Flor de manga
Do topo do muro já dá pra ver, do outro lado
Os coquinhos de verde-claro subindo
para se enfiarem em meio ao rosa
Palavras descontidas portando ramos
Configurações fractais vindo à luz
A intrincada geometria das flores de manga
que Fabergé conhecia bem
(Quem disse que a beleza está no simples?)

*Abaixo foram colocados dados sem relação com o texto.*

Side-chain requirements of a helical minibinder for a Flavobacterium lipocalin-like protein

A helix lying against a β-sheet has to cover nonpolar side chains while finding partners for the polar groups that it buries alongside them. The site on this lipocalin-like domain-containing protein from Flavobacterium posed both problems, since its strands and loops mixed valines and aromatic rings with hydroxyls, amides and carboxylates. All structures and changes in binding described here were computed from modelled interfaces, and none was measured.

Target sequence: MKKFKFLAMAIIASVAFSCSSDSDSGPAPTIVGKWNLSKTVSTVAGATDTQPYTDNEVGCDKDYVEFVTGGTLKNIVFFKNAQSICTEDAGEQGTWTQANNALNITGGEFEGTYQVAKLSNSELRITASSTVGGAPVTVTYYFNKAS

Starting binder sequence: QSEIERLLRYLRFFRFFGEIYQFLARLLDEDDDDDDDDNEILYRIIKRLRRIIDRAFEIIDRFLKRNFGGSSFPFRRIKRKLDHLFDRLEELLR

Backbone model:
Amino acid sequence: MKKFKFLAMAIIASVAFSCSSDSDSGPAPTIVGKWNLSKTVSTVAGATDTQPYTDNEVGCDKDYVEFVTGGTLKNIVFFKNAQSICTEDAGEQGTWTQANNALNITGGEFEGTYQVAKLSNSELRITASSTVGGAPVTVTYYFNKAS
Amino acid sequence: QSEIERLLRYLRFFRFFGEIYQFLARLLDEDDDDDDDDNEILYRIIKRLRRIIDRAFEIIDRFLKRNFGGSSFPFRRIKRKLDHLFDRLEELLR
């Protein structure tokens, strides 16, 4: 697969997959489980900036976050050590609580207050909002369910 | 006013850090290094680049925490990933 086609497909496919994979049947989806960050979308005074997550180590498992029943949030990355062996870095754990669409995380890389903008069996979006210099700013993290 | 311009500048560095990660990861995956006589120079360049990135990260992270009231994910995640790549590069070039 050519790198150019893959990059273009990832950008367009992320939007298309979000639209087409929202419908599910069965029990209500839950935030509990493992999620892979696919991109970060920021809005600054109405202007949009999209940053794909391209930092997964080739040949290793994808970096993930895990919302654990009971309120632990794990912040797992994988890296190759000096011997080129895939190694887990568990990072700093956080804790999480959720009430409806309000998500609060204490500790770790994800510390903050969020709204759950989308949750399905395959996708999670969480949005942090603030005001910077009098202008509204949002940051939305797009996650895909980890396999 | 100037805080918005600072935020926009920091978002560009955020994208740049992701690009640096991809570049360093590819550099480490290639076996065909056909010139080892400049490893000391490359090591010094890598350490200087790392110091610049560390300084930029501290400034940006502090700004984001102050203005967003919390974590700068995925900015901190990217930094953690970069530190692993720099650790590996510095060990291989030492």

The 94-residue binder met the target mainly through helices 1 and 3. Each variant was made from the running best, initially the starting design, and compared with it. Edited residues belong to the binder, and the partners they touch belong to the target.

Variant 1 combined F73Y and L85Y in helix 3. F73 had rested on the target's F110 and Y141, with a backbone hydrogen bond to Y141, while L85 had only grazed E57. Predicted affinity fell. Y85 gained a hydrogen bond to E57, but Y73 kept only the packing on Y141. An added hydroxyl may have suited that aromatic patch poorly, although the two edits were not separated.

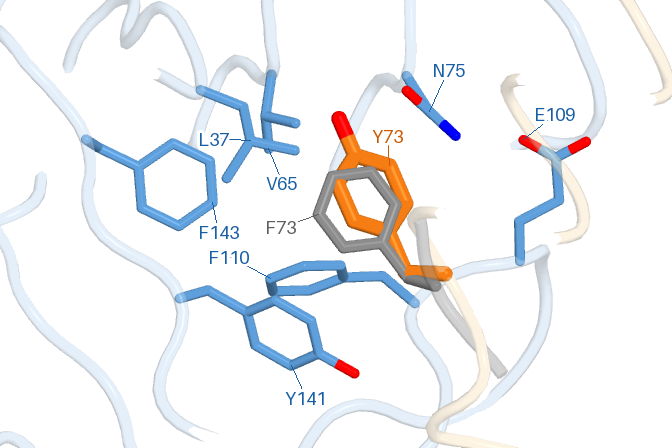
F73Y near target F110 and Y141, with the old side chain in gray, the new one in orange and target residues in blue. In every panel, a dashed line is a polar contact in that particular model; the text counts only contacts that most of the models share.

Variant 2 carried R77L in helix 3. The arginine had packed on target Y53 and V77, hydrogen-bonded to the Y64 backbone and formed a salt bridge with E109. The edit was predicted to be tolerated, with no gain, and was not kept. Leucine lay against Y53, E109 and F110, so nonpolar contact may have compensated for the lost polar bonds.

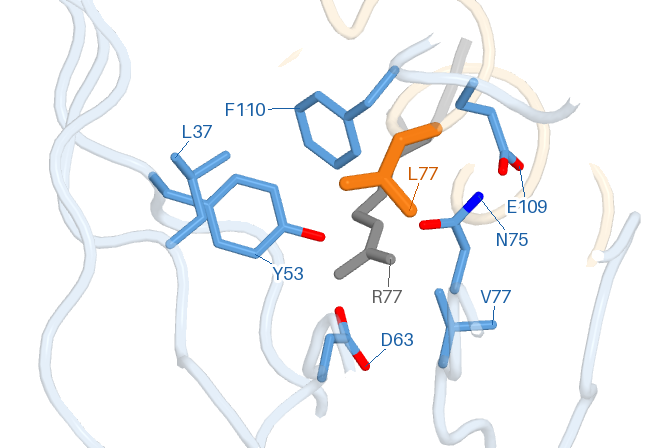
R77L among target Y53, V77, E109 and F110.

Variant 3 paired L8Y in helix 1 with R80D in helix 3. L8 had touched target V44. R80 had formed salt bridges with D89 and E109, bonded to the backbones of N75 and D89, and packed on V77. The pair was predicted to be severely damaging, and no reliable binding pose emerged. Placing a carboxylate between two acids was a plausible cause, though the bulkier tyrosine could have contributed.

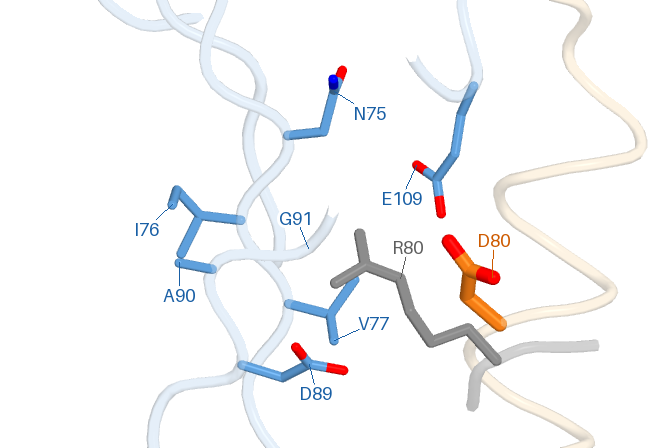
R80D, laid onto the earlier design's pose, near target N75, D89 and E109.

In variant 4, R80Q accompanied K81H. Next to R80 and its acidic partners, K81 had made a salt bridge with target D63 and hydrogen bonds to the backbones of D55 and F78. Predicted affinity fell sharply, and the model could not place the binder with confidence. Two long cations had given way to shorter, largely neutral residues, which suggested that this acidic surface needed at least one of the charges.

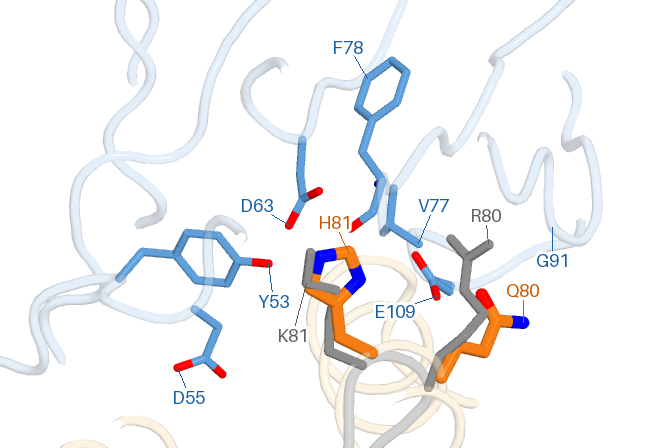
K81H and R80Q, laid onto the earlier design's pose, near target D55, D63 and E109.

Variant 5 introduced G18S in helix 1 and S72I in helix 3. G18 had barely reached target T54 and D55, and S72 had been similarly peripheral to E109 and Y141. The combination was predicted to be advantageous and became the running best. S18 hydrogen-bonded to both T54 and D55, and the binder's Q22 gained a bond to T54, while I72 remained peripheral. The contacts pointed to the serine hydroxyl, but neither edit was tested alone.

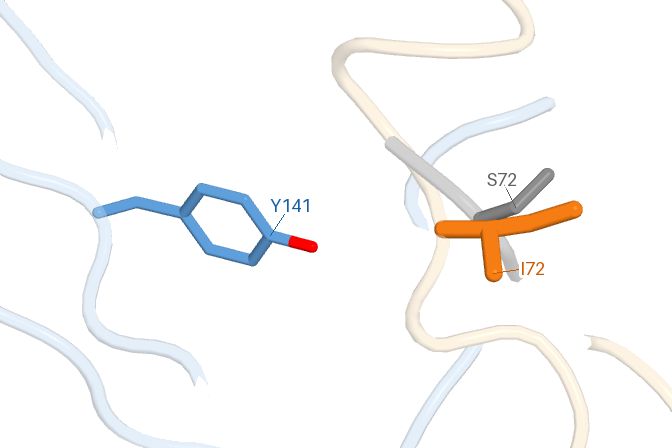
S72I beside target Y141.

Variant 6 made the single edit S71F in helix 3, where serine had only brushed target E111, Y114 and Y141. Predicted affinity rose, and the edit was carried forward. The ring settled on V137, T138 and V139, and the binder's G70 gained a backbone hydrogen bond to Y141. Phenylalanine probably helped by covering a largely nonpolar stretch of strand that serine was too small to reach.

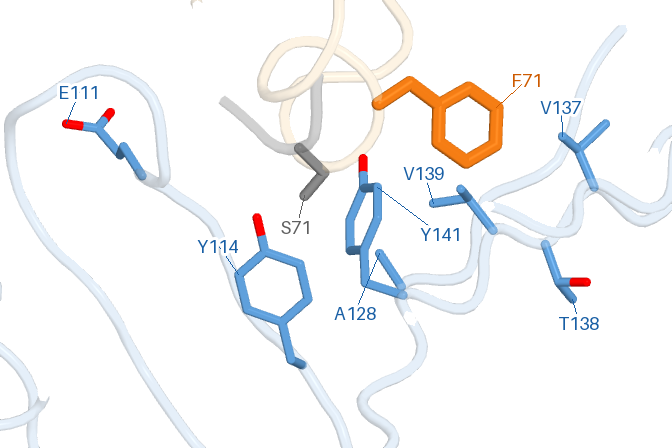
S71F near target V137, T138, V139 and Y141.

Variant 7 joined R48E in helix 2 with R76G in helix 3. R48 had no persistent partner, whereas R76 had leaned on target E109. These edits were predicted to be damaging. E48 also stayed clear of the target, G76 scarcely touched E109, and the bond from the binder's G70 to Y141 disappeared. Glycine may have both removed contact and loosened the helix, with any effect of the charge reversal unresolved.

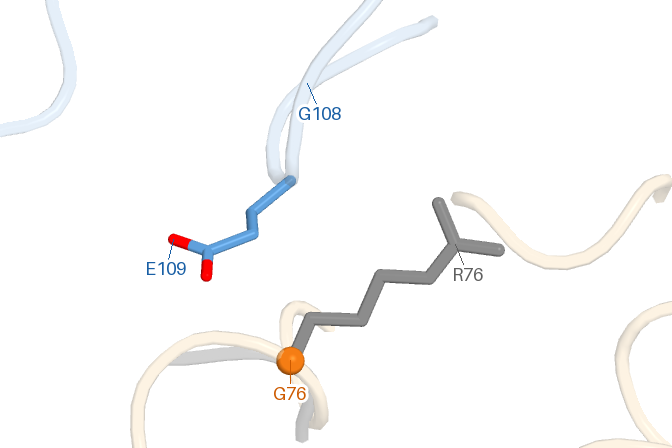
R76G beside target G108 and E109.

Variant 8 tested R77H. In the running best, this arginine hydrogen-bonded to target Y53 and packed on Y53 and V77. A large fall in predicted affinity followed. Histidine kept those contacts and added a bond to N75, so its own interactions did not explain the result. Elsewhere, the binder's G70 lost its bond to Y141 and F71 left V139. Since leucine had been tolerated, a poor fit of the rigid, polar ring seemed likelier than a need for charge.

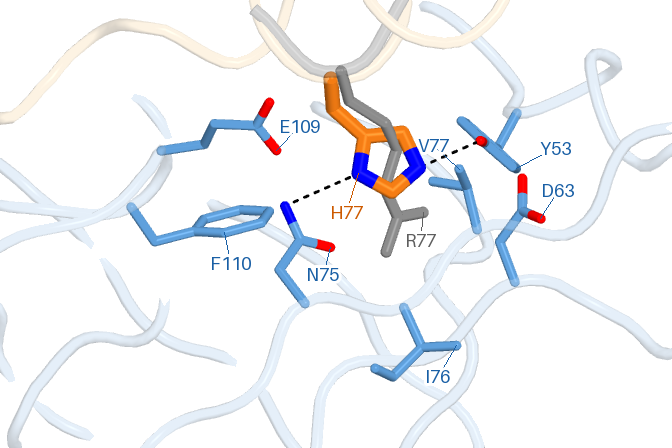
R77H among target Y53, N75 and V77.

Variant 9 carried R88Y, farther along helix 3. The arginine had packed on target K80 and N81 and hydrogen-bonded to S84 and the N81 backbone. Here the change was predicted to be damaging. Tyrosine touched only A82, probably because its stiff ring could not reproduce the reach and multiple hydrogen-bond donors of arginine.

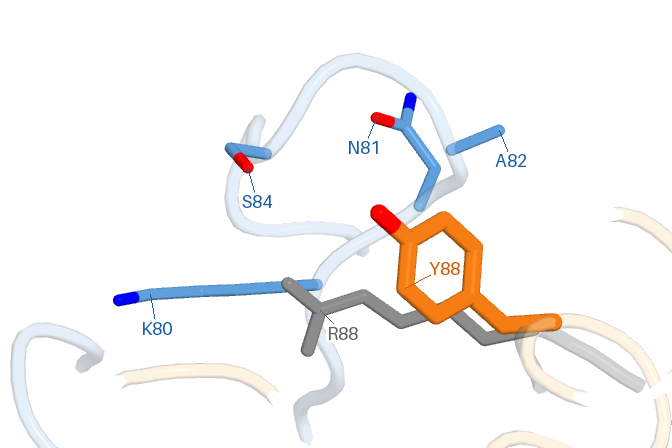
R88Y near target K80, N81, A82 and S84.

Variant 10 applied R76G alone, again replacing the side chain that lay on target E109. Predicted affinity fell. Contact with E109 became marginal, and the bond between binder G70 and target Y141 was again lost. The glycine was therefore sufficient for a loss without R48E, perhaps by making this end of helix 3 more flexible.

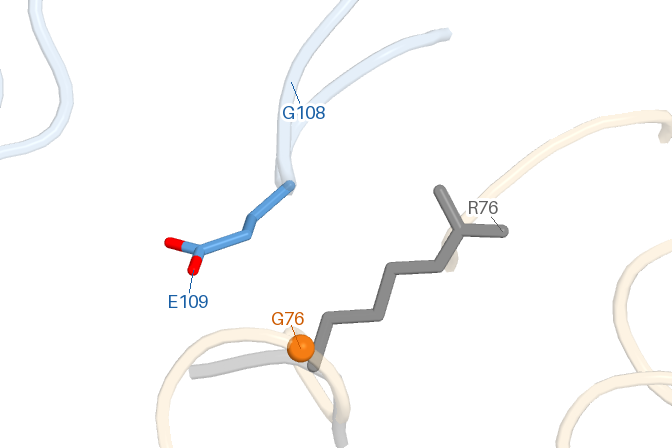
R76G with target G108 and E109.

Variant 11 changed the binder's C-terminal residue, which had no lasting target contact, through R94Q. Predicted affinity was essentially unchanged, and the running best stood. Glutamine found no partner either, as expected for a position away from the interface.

Uma nova florada da mangueira
rebrotando com a chuvinha boba
e precoce ameaçando primaveras
Abrigo de pássaros e de um certo
Mico-leão acostumado a se esconder
na churrasqueira velha
e vir catar bananas inusitadamente
descobertas no fundo do meu quintal
Um dia desses veio tudo abaixo, sem aviso
e deitaram sua velha copa ao chão
Vestidos de macacões laranja
e patrocinados pelos se sempre
- os homens de barulhentas
motosserras e muitas sedes nas mãos -
(Sob protestos de moradores, tomados de espanto)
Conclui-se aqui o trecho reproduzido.